▸ **RECORDS SUPPLIED**
------------------------------------------------------------

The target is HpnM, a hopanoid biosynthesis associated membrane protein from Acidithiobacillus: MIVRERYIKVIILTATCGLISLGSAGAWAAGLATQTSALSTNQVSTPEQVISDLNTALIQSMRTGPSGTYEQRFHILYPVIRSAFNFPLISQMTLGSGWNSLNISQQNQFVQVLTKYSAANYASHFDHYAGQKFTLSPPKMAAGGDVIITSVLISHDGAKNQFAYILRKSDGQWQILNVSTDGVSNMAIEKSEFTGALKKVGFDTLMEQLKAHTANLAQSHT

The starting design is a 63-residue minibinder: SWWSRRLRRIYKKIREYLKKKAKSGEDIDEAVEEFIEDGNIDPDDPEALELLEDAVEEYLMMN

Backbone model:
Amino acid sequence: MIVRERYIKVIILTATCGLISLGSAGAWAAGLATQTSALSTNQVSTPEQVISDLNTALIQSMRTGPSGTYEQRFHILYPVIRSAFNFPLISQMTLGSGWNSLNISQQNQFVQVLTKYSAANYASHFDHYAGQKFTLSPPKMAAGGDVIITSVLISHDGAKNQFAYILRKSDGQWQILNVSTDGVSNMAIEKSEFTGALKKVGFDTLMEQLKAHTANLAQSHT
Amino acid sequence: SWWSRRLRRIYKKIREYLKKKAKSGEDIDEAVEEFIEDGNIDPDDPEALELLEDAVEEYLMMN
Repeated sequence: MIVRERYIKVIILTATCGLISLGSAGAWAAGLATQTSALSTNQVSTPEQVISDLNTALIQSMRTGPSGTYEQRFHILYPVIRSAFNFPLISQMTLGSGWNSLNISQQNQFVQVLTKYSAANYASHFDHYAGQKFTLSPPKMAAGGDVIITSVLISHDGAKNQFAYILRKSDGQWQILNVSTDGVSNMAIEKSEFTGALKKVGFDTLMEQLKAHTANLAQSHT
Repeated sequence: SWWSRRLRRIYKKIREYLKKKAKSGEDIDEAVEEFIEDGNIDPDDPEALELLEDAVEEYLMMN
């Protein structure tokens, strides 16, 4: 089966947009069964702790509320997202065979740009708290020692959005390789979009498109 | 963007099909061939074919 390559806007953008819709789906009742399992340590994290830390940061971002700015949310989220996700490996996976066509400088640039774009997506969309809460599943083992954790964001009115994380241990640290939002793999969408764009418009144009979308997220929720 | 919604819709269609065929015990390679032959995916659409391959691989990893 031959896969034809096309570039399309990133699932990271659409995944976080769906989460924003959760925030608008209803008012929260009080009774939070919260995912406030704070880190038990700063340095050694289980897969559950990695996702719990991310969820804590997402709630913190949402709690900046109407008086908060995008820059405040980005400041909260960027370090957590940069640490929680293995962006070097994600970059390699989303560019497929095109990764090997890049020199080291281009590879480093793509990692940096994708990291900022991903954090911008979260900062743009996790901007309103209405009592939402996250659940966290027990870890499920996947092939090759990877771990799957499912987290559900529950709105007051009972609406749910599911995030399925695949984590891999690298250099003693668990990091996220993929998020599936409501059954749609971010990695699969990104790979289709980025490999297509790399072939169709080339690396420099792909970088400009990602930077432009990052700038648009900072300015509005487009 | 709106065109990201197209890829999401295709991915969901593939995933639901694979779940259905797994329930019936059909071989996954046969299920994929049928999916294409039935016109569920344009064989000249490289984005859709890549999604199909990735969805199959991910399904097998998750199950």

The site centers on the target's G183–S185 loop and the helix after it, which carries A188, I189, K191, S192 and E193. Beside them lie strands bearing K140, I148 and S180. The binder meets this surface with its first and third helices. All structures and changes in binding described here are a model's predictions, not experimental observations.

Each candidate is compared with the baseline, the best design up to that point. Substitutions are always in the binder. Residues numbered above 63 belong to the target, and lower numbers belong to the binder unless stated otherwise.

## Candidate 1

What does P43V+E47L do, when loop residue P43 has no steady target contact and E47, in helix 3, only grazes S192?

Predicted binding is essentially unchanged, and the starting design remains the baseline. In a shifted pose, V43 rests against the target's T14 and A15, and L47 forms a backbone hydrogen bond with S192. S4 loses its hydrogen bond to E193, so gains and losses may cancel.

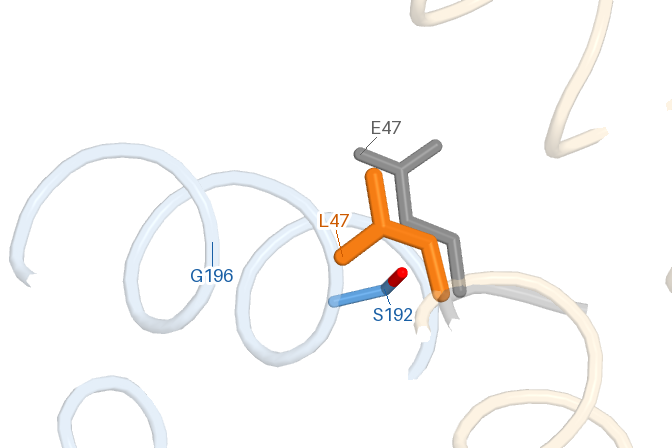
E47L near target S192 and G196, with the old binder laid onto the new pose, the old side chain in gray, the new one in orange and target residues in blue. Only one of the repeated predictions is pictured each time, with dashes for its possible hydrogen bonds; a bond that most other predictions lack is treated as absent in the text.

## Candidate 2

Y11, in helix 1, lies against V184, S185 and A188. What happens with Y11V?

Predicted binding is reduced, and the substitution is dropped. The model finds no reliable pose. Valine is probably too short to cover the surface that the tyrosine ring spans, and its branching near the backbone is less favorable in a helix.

------------------------------------------------------------

▸ **WHAT IS EXPECTED**
When a line contains the string "against", copy it from the records.

▸ **EXERCISE SOLUTION**
Predicted binding is essentially unchanged, and the starting design remains the baseline. In a shifted pose, V43 rests against the target's T14 and A15, and L47 forms a backbone hydrogen bond with S192. S4 loses its hydrogen bond to E193, so gains and losses may cancel.
Y11, in helix 1, lies against V184, S185 and A188. What happens with Y11V?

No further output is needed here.